**HOW TO COMPLETE THIS TASK**
Find all lines in the listing that include the word "steady", then copy them.

BEGIN DATASET EXCERPTS

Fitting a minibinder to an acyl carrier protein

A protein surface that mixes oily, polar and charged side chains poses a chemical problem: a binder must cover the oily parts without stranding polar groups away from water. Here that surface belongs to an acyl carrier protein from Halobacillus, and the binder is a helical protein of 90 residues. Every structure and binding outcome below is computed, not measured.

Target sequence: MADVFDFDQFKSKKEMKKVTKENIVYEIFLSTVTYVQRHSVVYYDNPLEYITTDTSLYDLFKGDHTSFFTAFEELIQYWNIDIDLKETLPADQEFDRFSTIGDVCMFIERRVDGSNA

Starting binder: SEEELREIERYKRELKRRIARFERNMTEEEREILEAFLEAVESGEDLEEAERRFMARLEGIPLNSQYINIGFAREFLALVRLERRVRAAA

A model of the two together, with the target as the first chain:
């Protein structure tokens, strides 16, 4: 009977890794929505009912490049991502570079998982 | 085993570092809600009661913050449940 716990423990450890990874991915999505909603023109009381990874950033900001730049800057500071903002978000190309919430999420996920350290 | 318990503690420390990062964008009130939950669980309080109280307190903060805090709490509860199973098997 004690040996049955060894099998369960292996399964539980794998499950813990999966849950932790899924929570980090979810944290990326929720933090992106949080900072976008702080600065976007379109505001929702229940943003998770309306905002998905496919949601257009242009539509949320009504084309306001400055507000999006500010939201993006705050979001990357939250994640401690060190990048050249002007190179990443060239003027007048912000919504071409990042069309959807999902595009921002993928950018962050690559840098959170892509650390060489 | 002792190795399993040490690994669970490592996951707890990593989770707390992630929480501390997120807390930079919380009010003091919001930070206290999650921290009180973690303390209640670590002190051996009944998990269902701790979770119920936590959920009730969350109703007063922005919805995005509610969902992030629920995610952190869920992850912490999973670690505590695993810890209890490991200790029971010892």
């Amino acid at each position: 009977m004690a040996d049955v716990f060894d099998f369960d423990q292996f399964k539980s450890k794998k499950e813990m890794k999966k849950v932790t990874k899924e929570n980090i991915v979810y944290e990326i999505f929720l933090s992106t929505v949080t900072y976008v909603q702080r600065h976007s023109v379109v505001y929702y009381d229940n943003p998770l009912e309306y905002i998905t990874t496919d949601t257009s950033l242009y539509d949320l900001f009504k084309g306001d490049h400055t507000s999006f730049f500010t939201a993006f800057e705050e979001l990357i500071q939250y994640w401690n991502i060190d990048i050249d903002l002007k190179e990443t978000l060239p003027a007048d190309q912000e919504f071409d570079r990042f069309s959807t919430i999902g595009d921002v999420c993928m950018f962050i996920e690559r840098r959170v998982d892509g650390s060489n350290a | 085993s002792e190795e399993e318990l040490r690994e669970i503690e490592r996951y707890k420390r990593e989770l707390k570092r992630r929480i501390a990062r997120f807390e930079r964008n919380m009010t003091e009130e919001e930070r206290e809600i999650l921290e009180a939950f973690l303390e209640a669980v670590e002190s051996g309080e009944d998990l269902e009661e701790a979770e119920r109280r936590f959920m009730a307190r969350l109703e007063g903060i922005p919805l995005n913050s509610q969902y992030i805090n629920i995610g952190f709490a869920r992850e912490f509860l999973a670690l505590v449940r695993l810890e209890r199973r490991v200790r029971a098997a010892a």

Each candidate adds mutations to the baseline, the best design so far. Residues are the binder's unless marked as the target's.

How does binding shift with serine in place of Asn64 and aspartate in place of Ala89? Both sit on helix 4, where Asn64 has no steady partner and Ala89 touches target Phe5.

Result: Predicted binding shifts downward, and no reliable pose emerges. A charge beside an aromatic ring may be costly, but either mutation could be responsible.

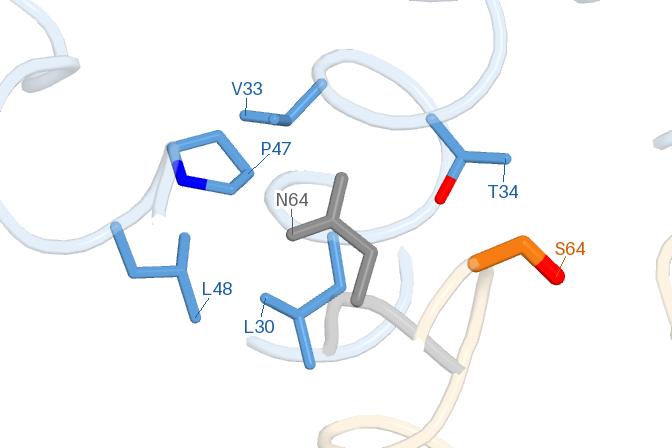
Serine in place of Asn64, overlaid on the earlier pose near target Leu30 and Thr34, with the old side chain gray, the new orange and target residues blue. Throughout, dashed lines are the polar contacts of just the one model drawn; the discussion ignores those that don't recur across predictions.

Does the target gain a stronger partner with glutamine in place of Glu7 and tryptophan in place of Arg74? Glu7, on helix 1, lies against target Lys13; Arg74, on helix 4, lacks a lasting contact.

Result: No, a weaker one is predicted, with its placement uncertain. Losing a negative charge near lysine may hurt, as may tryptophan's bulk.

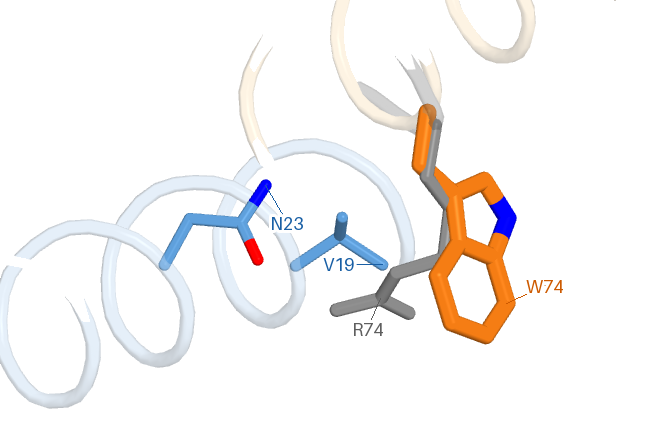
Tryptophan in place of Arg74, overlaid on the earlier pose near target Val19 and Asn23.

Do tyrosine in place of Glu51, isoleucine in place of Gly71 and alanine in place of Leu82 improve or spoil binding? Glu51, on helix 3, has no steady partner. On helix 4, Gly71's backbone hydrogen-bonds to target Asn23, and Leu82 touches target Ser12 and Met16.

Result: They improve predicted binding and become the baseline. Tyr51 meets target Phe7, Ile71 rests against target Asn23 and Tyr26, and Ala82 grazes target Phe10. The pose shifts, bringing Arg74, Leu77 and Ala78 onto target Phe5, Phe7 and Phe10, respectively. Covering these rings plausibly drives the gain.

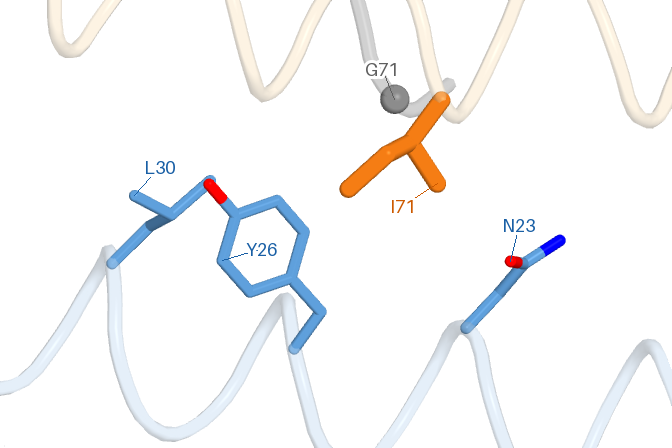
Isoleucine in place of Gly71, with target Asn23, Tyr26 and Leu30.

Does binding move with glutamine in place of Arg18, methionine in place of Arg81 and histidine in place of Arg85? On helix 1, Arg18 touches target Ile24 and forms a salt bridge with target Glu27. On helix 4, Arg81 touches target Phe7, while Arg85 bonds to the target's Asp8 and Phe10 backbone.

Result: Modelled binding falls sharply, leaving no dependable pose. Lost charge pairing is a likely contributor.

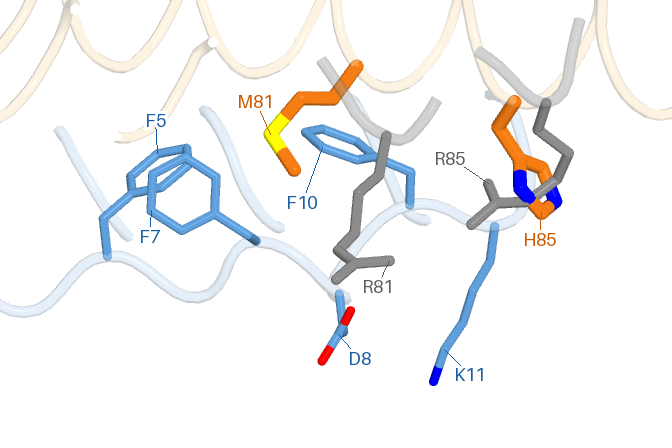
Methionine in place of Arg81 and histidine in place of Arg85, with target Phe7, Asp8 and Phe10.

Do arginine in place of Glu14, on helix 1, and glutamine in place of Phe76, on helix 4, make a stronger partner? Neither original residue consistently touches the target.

END DATASET EXCERPTS
BEGIN DATASET EXCERPTS

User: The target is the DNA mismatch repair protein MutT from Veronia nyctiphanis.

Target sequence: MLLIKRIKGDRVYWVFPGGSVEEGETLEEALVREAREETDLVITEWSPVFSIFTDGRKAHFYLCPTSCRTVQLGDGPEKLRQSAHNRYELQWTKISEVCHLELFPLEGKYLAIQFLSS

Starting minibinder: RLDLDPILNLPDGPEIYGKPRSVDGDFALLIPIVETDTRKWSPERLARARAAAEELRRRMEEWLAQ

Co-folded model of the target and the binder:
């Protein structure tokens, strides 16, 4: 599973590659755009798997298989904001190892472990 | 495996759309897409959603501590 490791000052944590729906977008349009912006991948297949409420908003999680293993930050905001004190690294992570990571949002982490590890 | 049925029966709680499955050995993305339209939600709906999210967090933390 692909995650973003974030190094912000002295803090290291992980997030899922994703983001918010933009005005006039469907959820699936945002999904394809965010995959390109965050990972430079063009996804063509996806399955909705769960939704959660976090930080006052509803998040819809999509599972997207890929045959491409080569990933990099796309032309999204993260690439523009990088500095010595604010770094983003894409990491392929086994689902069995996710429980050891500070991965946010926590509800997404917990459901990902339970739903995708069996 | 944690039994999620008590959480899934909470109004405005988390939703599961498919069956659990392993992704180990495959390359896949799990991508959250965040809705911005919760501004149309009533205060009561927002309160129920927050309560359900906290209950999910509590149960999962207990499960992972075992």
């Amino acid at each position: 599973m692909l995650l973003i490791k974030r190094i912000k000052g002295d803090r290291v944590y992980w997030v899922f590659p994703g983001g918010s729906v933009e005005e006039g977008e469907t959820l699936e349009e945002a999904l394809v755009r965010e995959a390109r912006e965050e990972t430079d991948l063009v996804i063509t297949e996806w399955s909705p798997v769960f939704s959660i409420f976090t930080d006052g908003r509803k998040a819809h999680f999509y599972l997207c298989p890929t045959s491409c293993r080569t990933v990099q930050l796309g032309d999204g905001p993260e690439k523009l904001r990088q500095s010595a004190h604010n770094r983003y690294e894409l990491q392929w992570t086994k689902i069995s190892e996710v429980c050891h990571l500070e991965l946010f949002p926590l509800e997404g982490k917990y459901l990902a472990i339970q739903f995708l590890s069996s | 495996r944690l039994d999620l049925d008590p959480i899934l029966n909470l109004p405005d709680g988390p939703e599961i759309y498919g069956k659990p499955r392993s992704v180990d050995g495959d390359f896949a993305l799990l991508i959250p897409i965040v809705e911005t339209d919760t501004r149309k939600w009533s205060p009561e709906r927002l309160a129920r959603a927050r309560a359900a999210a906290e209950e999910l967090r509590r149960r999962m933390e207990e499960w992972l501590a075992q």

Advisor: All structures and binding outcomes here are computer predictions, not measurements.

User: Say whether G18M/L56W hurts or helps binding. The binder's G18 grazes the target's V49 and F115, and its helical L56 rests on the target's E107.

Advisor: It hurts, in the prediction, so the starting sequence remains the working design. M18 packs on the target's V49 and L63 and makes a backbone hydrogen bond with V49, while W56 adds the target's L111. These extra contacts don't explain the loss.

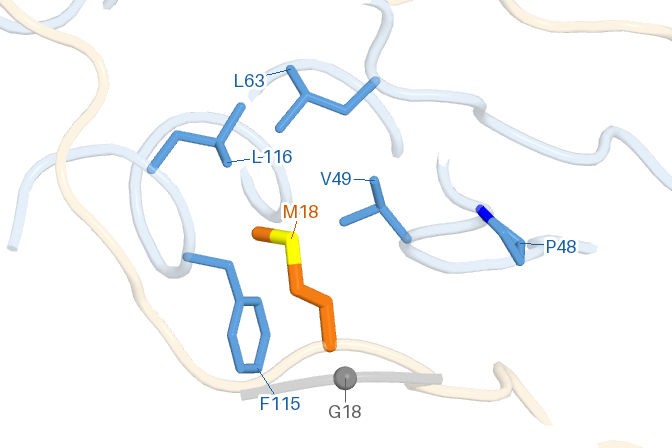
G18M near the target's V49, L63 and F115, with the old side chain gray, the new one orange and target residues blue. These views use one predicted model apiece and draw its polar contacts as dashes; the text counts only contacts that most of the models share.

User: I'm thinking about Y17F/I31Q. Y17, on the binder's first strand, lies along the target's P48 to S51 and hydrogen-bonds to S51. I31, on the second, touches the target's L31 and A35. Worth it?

END DATASET EXCERPTS

**RESPONSE TO THE TASK**
How does binding shift with serine in place of Asn64 and aspartate in place of Ala89? Both sit on helix 4, where Asn64 has no steady partner and Ala89 touches target Phe5.
Do tyrosine in place of Glu51, isoleucine in place of Gly71 and alanine in place of Leu82 improve or spoil binding? Glu51, on helix 3, has no steady partner. On helix 4, Gly71's backbone hydrogen-bonds to target Asn23, and Leu82 touches target Ser12 and Met16.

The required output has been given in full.